In that time she witnessed the scouring of the necron'tyr megaliths on Parson's Moon. She took a hand in the shattering of the Waaagh-Shalkaz when she overcame the warlord's puppet-wyrds. She bested the primacii magi of a genestealer insurrection in the Marquand Straits, and broke the mind of the Hruddite Demagogue of the Pleanar campaign. She earned the rank of interrogator at the age of thirty and, in the crucible of the Ylir uprisings, earned a citation from the Congresium Xenos for capturing the song-sword of a slain eldar warlock.
She was making a difference. She was the inquisitor's right hand. She sought — and earned — glory, and the accounts of her deeds ran in fluttering text-ribbons that she twined through her hair. She was somebody.
And then a week before her thirty-first birthday her mistress died — stupidly, pointlessly — in a messy crossfire on Erasula IX. And everything changed.

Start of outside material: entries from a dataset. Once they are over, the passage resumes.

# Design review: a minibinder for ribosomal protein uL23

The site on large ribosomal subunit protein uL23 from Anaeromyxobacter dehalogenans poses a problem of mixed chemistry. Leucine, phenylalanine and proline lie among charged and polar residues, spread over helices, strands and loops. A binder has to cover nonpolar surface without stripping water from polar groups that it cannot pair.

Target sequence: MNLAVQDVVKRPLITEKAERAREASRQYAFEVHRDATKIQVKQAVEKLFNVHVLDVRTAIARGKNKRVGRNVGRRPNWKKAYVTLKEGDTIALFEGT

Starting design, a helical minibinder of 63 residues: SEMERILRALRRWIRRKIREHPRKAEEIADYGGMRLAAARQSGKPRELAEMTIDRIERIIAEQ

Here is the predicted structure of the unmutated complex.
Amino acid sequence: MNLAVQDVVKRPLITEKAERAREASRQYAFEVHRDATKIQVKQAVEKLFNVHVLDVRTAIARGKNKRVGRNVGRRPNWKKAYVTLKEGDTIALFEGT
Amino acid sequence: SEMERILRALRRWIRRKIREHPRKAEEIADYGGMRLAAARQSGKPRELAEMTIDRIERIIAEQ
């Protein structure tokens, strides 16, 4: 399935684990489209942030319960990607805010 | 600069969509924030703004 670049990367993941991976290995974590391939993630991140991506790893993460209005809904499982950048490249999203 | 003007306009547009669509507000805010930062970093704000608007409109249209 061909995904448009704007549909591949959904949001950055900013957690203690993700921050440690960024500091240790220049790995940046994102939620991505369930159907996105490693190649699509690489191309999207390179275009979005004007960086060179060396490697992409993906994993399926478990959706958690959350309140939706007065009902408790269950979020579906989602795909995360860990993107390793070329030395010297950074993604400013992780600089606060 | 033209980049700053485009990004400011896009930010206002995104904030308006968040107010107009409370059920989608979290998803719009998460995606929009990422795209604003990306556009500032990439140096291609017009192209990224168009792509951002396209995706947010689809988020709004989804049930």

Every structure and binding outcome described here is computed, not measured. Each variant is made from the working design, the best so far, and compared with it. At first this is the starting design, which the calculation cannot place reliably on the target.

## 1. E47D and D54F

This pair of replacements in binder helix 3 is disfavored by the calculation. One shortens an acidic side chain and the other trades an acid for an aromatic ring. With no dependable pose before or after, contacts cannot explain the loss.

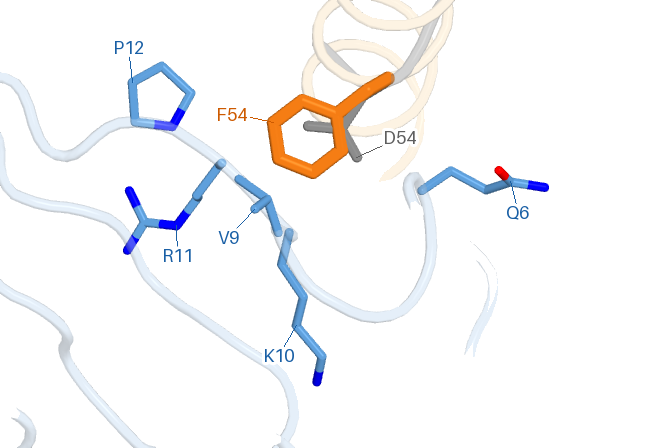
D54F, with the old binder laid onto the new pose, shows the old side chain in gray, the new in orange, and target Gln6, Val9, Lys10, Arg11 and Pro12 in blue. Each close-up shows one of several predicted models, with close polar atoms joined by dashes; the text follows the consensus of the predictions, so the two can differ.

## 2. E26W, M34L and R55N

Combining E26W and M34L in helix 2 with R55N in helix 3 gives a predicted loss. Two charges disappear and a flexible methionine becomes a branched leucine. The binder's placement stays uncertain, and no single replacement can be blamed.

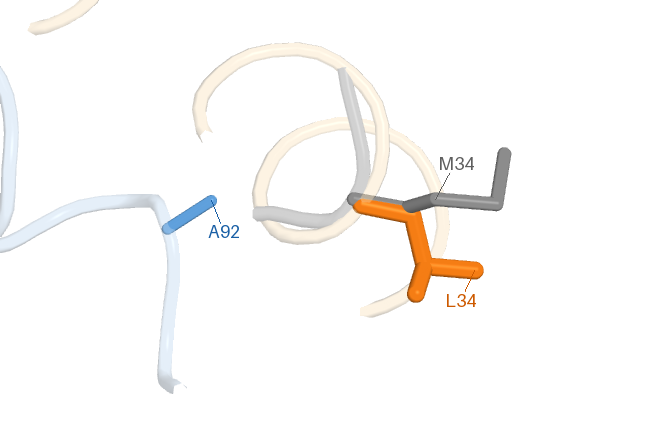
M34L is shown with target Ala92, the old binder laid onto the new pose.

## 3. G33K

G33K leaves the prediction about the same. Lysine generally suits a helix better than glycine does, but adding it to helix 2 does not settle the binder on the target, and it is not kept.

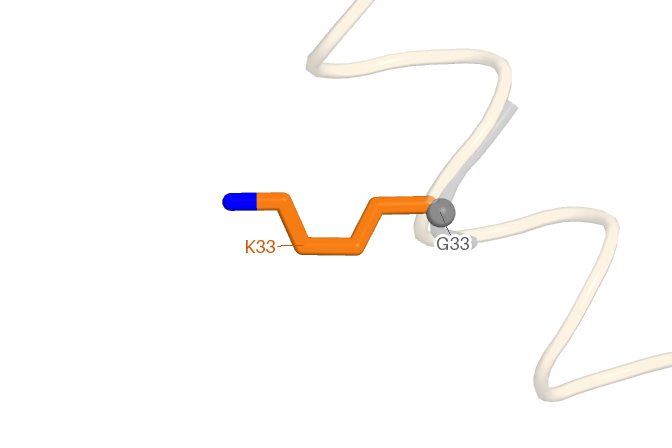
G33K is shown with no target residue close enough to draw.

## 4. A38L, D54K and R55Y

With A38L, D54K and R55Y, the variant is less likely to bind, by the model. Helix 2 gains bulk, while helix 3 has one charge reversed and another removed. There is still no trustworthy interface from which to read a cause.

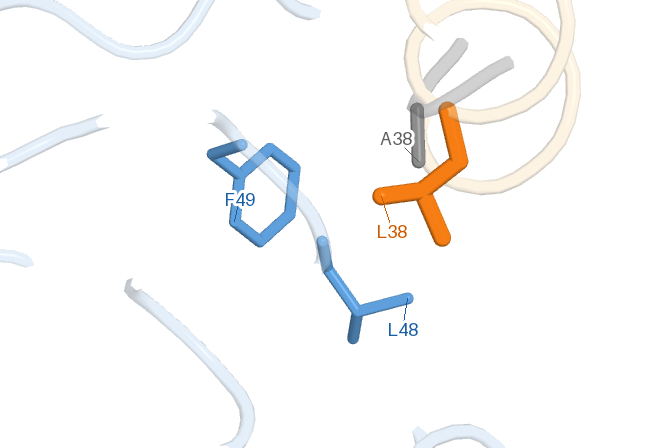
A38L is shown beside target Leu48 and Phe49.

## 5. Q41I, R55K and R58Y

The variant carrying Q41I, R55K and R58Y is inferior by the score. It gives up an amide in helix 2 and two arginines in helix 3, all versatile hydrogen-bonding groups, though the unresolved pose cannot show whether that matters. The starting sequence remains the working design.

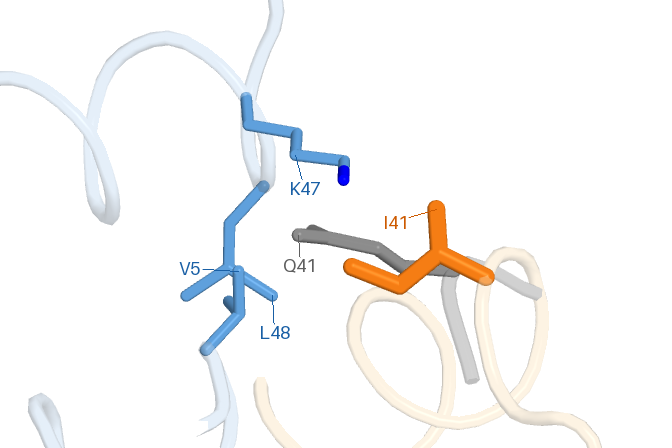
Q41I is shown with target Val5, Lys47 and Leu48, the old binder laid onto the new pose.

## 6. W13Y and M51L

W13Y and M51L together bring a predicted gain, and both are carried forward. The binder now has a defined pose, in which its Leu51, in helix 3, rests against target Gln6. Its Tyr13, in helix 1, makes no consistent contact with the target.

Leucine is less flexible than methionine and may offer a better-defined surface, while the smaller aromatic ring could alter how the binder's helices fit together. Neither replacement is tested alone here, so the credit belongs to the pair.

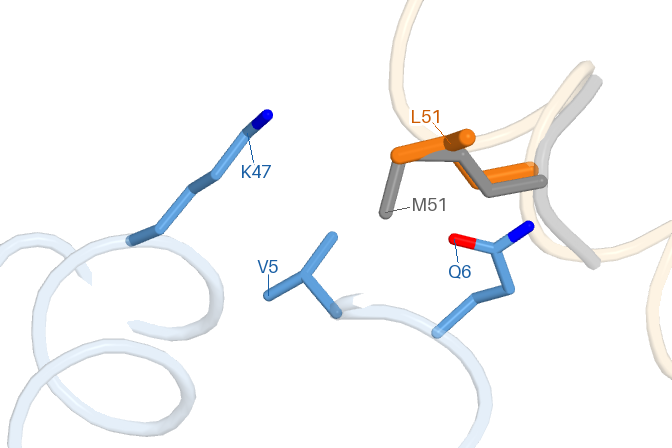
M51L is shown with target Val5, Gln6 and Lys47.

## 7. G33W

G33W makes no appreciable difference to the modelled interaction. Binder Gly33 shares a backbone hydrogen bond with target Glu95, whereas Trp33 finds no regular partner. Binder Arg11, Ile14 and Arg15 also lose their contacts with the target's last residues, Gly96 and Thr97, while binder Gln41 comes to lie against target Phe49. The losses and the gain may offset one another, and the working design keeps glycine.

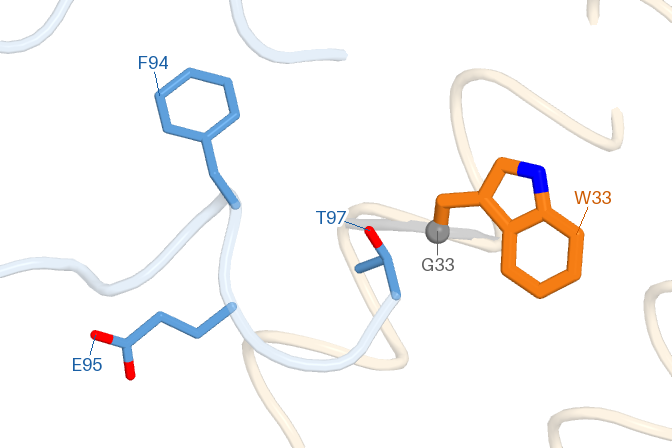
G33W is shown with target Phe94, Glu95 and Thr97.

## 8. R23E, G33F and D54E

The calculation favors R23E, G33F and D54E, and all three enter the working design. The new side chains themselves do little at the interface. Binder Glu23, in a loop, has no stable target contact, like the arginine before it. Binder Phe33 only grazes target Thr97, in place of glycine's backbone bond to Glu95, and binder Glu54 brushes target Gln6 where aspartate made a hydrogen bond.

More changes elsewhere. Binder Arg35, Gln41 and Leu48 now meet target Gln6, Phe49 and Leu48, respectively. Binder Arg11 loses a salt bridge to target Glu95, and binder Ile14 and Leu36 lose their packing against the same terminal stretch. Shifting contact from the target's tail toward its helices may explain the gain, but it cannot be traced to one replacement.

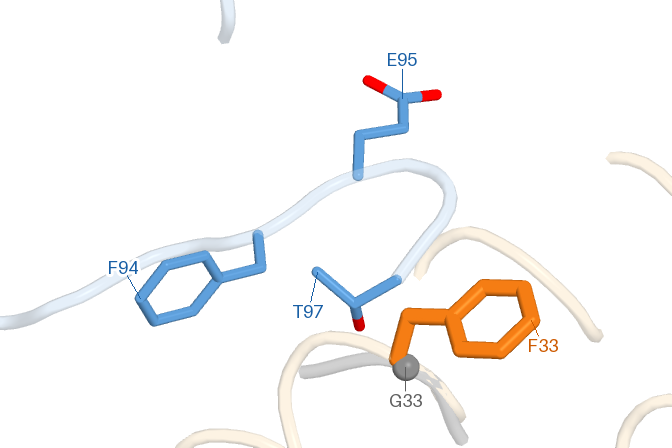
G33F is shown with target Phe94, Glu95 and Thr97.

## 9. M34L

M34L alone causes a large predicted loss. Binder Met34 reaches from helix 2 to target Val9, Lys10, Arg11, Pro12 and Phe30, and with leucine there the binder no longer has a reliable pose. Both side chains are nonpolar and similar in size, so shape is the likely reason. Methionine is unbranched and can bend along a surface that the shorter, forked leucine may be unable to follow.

Abruptly she was no one. Abruptly she was less than nothing, and when all the enquiries and refutations were done she found herself reassigned, re-deployed—
—and re-subordinated.
Staring ahead into the driving snow, daring to study her new master's statuesque form in stolen glances, she wondered how long — if ever — it would take her to regain those heady heights of respect. Tasting the ebb and eddy of the retinue's thoughts around her, each one swarming with the desire to impress, to rise to the top, to be noticed, she realised with gloomy certainty that it was not going to be easy.
The crash site was as chaotic and as desolate as Mita could have imagined. To see a thing so mighty as a spacecraft so utterly ruined was a humbling sight. Already the snow settled across its fractured flukes, only the jutting paraphernalia of its lance arrays and command turrets breaking through the white sheet like the half-submerged bones of a drowned corpse.